Leave every picture behind and copy the rest of the entries below exactly.
________________________
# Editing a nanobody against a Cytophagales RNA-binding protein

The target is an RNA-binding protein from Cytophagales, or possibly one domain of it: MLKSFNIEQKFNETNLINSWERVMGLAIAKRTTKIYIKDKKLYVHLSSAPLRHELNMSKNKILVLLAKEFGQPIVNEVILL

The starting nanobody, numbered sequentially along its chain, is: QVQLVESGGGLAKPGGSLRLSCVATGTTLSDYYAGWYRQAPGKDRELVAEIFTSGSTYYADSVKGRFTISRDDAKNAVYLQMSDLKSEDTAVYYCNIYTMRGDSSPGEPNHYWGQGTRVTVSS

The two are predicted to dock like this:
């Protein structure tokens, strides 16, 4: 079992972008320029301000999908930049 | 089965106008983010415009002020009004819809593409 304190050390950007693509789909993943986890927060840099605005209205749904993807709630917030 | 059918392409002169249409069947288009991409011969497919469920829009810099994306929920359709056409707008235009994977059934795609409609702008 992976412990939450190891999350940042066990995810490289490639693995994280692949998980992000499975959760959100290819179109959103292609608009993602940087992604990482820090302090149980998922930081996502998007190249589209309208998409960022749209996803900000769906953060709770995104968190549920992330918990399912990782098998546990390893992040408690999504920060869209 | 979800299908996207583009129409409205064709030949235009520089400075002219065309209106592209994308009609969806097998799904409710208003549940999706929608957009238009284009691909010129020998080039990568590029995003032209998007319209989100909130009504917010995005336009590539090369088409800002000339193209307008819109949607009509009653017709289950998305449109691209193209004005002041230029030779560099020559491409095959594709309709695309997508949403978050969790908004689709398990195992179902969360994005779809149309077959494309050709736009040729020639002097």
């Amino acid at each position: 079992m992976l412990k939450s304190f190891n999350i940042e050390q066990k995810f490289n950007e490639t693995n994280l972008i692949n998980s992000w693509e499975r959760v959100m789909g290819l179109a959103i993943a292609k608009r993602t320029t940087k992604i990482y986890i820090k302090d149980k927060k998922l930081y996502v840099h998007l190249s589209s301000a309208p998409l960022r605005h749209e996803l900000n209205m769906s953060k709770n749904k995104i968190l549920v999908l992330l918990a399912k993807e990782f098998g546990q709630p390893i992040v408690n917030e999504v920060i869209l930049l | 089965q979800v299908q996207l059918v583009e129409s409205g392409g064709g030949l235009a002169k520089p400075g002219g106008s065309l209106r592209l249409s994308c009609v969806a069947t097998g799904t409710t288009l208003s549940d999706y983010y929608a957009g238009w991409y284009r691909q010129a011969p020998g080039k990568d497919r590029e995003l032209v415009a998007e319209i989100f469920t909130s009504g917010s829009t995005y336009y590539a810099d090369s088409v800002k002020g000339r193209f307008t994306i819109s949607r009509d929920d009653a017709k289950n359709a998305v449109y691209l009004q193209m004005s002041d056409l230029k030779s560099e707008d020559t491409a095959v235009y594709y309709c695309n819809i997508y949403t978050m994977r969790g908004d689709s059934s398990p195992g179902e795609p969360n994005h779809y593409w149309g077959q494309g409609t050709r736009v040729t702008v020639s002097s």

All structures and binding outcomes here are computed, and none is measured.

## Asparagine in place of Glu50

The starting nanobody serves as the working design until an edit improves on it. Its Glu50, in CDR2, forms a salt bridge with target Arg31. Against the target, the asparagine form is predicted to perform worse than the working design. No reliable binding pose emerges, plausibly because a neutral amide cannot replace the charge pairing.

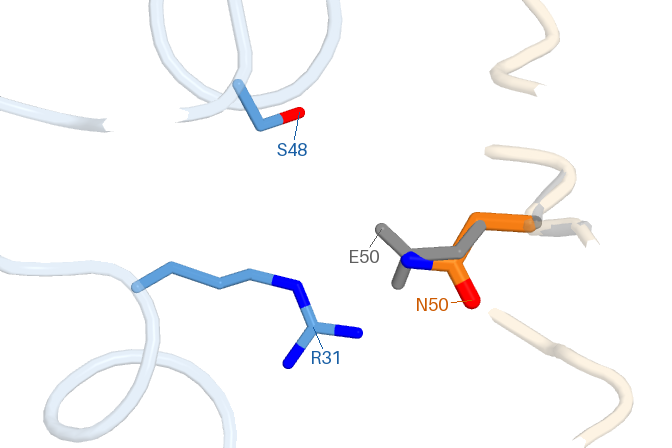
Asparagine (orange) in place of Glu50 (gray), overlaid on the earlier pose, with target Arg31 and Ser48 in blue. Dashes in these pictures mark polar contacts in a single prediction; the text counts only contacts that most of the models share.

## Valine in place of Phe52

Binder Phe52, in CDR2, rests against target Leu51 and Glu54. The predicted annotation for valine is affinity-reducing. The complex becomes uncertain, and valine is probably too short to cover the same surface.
________________________
- [EXERCISE RESULT]
# Editing a nanobody against a Cytophagales RNA-binding protein

The target is an RNA-binding protein from Cytophagales, or possibly one domain of it: MLKSFNIEQKFNETNLINSWERVMGLAIAKRTTKIYIKDKKLYVHLSSAPLRHELNMSKNKILVLLAKEFGQPIVNEVILL

The starting nanobody, numbered sequentially along its chain, is: QVQLVESGGGLAKPGGSLRLSCVATGTTLSDYYAGWYRQAPGKDRELVAEIFTSGSTYYADSVKGRFTISRDDAKNAVYLQMSDLKSEDTAVYYCNIYTMRGDSSPGEPNHYWGQGTRVTVSS

The two are predicted to dock like this:
């Protein structure tokens, strides 16, 4: 079992972008320029301000999908930049 | 089965106008983010415009002020009004819809593409 304190050390950007693509789909993943986890927060840099605005209205749904993807709630917030 | 059918392409002169249409069947288009991409011969497919469920829009810099994306929920359709056409707008235009994977059934795609409609702008 992976412990939450190891999350940042066990995810490289490639693995994280692949998980992000499975959760959100290819179109959103292609608009993602940087992604990482820090302090149980998922930081996502998007190249589209309208998409960022749209996803900000769906953060709770995104968190549920992330918990399912990782098998546990390893992040408690999504920060869209 | 979800299908996207583009129409409205064709030949235009520089400075002219065309209106592209994308009609969806097998799904409710208003549940999706929608957009238009284009691909010129020998080039990568590029995003032209998007319209989100909130009504917010995005336009590539090369088409800002000339193209307008819109949607009509009653017709289950998305449109691209193209004005002041230029030779560099020559491409095959594709309709695309997508949403978050969790908004689709398990195992179902969360994005779809149309077959494309050709736009040729020639002097």
């Amino acid at each position: 079992m992976l412990k939450s304190f190891n999350i940042e050390q066990k995810f490289n950007e490639t693995n994280l972008i692949n998980s992000w693509e499975r959760v959100m789909g290819l179109a959103i993943a292609k608009r993602t320029t940087k992604i990482y986890i820090k302090d149980k927060k998922l930081y996502v840099h998007l190249s589209s301000a309208p998409l960022r605005h749209e996803l900000n209205m769906s953060k709770n749904k995104i968190l549920v999908l992330l918990a399912k993807e990782f098998g546990q709630p390893i992040v408690n917030e999504v920060i869209l930049l | 089965q979800v299908q996207l059918v583009e129409s409205g392409g064709g030949l235009a002169k520089p400075g002219g106008s065309l209106r592209l249409s994308c009609v969806a069947t097998g799904t409710t288009l208003s549940d999706y983010y929608a957009g238009w991409y284009r691909q010129a011969p020998g080039k990568d497919r590029e995003l032209v415009a998007e319209i989100f469920t909130s009504g917010s829009t995005y336009y590539a810099d090369s088409v800002k002020g000339r193209f307008t994306i819109s949607r009509d929920d009653a017709k289950n359709a998305v449109y691209l009004q193209m004005s002041d056409l230029k030779s560099e707008d020559t491409a095959v235009y594709y309709c695309n819809i997508y949403t978050m994977r969790g908004d689709s059934s398990p195992g179902e795609p969360n994005h779809y593409w149309g077959q494309g409609t050709r736009v040729t702008v020639s002097s």

All structures and binding outcomes here are computed, and none is measured.

## Asparagine in place of Glu50

The starting nanobody serves as the working design until an edit improves on it. Its Glu50, in CDR2, forms a salt bridge with target Arg31. Against the target, the asparagine form is predicted to perform worse than the working design. No reliable binding pose emerges, plausibly because a neutral amide cannot replace the charge pairing.

Asparagine (orange) in place of Glu50 (gray), overlaid on the earlier pose, with target Arg31 and Ser48 in blue. Dashes in these pictures mark polar contacts in a single prediction; the text counts only contacts that most of the models share.

## Valine in place of Phe52

Binder Phe52, in CDR2, rests against target Leu51 and Glu54. The predicted annotation for valine is affinity-reducing. The complex becomes uncertain, and valine is probably too short to cover the same surface.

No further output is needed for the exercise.